Record set:
|---|

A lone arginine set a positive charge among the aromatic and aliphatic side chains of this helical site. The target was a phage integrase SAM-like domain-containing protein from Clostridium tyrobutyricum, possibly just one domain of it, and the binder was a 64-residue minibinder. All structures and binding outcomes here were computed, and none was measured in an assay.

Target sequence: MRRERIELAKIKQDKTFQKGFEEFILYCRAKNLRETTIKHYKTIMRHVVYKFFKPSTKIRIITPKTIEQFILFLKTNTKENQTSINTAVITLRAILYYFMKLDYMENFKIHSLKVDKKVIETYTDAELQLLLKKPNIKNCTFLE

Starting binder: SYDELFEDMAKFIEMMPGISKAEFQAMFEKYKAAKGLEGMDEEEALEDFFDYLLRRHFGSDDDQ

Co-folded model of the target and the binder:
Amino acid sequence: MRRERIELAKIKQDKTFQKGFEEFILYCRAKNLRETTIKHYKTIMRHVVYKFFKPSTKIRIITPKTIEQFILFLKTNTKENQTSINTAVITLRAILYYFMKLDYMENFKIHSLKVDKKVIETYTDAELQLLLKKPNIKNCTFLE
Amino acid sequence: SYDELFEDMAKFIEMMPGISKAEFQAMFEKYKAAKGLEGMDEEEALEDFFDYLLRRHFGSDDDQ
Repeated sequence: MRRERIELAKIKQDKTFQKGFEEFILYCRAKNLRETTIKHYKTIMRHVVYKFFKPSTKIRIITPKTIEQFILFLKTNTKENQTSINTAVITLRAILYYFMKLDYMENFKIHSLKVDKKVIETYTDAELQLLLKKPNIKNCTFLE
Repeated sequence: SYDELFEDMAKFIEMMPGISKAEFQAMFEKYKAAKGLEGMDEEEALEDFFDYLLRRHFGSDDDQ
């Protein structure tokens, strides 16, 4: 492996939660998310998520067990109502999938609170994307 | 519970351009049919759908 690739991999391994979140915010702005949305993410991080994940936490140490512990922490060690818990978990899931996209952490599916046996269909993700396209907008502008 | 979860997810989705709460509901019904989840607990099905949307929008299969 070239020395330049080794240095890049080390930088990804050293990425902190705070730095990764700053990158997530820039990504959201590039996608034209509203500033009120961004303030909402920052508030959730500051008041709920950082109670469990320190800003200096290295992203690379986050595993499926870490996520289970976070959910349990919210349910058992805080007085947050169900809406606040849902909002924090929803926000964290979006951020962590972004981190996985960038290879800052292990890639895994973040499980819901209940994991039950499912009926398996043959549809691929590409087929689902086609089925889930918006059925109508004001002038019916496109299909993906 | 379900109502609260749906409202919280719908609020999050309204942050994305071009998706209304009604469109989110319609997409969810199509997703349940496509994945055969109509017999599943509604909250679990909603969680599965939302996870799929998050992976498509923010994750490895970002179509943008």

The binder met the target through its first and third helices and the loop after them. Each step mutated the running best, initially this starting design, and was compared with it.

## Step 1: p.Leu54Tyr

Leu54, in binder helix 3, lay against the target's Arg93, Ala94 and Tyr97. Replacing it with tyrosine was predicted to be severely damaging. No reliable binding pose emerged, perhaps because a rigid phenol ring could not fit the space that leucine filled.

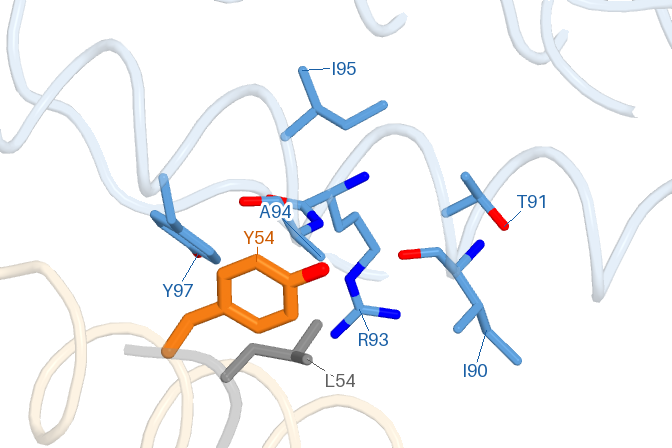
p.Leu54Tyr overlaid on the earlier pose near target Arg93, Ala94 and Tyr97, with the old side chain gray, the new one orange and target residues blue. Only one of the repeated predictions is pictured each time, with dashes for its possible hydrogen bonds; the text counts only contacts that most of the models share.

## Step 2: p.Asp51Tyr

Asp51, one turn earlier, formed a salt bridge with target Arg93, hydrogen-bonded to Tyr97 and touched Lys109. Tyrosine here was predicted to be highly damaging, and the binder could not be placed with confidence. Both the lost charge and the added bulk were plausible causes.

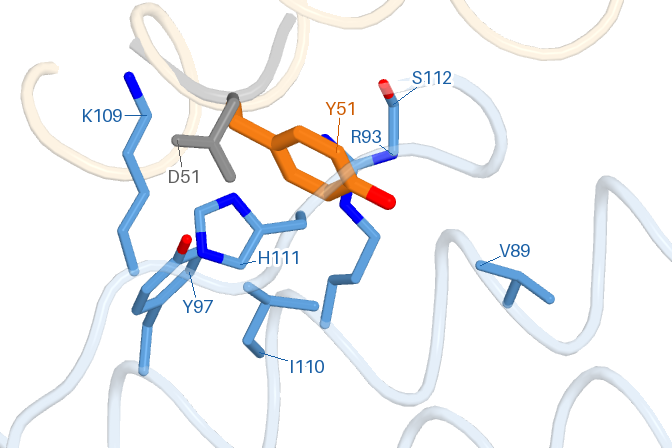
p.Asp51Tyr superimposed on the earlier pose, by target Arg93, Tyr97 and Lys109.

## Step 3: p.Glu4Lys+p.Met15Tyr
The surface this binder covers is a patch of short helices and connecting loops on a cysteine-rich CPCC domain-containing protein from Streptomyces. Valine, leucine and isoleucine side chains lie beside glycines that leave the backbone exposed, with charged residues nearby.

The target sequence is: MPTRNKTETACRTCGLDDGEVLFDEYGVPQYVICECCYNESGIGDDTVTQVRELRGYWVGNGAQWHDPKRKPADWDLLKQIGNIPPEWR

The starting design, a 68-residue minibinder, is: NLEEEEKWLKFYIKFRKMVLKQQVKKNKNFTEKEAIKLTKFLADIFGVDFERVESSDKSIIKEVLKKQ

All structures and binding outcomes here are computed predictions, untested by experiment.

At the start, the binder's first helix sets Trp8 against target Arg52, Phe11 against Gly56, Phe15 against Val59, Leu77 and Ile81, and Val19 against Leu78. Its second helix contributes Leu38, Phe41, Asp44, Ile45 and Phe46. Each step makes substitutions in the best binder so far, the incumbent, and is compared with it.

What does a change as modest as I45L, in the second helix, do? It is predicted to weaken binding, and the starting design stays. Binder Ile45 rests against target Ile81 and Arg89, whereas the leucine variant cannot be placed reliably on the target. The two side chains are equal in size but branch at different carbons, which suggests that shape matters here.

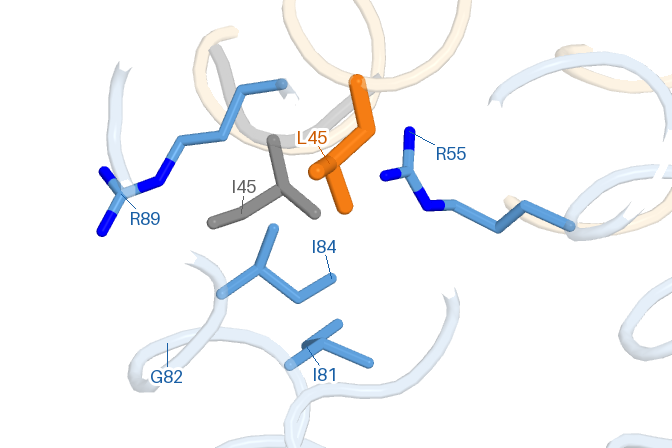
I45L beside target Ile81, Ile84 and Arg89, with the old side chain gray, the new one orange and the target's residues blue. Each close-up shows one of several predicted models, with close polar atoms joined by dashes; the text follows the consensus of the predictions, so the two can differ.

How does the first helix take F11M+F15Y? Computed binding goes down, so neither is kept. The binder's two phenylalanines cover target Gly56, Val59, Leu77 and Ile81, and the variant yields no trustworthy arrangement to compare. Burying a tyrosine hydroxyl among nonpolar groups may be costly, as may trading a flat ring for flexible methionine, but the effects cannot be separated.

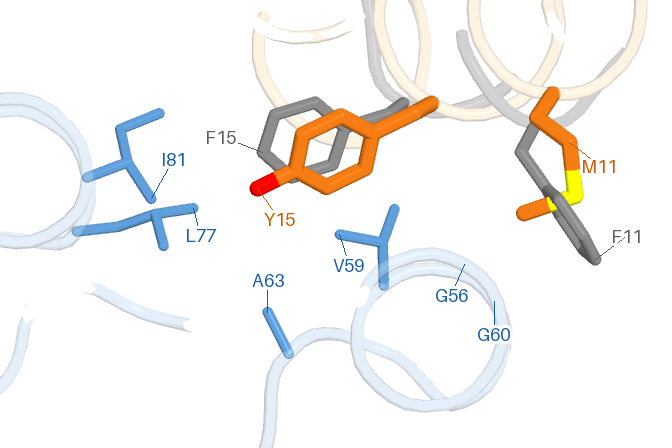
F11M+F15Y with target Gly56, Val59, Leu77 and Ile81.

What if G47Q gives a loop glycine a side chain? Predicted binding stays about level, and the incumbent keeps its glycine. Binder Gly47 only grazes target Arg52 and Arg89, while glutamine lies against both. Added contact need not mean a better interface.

|---|

To do: Lines in the material above that include the string "minibinder" should be listed.

Output of the exercise:
A lone arginine set a positive charge among the aromatic and aliphatic side chains of this helical site. The target was a phage integrase SAM-like domain-containing protein from Clostridium tyrobutyricum, possibly just one domain of it, and the binder was a 64-residue minibinder. All structures and binding outcomes here were computed, and none was measured in an assay.
The starting design, a 68-residue minibinder, is: NLEEEEKWLKFYIKFRKMVLKQQVKKNKNFTEKEAIKLTKFLADIFGVDFERVESSDKSIIKEVLKKQ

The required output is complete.